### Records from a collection
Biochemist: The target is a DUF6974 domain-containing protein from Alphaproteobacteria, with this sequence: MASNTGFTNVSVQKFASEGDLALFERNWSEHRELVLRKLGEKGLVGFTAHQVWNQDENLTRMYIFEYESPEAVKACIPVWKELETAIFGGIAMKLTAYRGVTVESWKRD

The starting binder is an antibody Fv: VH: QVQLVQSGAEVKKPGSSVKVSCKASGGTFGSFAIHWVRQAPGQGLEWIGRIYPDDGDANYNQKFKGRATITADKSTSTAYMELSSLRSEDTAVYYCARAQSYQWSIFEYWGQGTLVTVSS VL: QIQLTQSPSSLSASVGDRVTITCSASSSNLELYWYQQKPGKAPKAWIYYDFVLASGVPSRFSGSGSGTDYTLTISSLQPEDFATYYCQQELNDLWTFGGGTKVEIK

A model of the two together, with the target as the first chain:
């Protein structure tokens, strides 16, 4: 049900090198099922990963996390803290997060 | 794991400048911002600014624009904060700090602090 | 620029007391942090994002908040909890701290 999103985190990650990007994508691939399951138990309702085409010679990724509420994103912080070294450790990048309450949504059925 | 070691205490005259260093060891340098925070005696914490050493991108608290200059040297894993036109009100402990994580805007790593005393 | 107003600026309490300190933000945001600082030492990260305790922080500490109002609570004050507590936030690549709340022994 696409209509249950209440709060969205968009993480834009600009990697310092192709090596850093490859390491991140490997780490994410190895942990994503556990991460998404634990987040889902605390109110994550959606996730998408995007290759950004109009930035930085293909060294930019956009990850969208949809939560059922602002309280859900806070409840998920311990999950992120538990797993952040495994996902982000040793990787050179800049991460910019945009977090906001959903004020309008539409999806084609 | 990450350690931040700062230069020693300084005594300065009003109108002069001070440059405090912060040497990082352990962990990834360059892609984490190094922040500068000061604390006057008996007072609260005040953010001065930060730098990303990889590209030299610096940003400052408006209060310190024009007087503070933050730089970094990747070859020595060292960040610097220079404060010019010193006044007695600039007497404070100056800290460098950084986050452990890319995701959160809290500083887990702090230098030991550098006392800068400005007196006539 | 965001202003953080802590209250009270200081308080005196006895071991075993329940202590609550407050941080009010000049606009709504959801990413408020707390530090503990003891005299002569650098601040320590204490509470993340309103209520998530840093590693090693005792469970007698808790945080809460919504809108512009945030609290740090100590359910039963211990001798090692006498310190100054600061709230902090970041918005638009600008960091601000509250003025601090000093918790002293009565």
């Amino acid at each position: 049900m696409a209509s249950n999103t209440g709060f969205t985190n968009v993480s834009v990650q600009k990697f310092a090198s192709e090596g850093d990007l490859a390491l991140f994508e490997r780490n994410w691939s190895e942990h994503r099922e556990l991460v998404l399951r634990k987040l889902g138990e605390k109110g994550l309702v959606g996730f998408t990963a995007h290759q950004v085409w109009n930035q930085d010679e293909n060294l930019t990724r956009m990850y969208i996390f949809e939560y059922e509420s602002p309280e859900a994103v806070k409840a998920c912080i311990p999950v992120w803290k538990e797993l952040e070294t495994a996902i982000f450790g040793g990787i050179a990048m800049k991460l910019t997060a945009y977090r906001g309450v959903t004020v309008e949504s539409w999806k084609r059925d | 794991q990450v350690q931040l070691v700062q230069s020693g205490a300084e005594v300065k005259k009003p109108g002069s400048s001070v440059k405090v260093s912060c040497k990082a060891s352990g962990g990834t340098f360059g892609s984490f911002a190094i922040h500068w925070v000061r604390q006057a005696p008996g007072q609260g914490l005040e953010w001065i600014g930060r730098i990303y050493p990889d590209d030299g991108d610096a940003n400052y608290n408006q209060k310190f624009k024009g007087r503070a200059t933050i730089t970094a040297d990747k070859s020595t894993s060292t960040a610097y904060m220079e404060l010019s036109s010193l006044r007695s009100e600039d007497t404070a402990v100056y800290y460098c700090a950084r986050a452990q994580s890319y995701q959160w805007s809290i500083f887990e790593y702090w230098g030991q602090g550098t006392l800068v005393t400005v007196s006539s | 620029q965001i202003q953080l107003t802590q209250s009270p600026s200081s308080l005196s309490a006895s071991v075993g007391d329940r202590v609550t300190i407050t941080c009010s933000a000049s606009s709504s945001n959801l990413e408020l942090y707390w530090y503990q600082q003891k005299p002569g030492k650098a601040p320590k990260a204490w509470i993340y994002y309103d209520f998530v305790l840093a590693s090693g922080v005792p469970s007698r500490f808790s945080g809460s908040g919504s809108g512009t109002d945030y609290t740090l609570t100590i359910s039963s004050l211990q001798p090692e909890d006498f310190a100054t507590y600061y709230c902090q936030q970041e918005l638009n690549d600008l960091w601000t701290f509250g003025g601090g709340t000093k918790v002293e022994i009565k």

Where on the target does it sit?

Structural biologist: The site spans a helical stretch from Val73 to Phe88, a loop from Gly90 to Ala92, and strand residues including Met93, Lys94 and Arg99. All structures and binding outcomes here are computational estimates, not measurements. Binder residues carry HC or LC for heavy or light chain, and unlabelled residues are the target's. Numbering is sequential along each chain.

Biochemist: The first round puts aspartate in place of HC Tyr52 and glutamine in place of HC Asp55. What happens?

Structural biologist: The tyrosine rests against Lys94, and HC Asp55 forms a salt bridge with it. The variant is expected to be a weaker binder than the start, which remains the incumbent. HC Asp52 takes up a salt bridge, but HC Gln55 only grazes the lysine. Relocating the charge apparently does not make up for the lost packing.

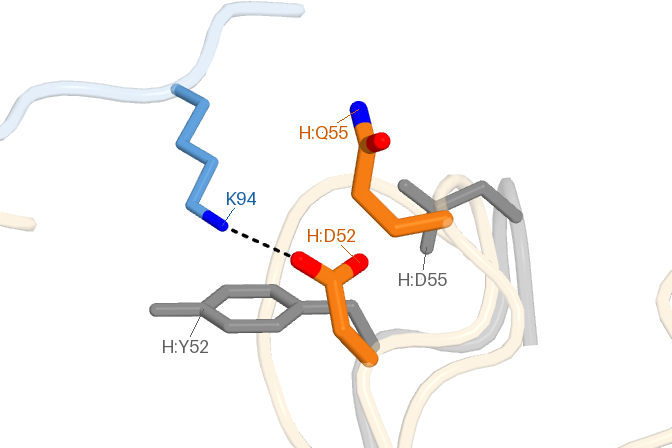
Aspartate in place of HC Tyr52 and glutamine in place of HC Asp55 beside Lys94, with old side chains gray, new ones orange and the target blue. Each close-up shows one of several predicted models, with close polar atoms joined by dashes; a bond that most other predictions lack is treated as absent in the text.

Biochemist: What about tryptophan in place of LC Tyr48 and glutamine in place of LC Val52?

### Your instructions
The result should consist solely of the lines from the one that contains "in the text." to the last line of the records above, reproduced exactly.

### Output for this task
Aspartate in place of HC Tyr52 and glutamine in place of HC Asp55 beside Lys94, with old side chains gray, new ones orange and the target blue. Each close-up shows one of several predicted models, with close polar atoms joined by dashes; a bond that most other predictions lack is treated as absent in the text.

Biochemist: What about tryptophan in place of LC Tyr48 and glutamine in place of LC Val52?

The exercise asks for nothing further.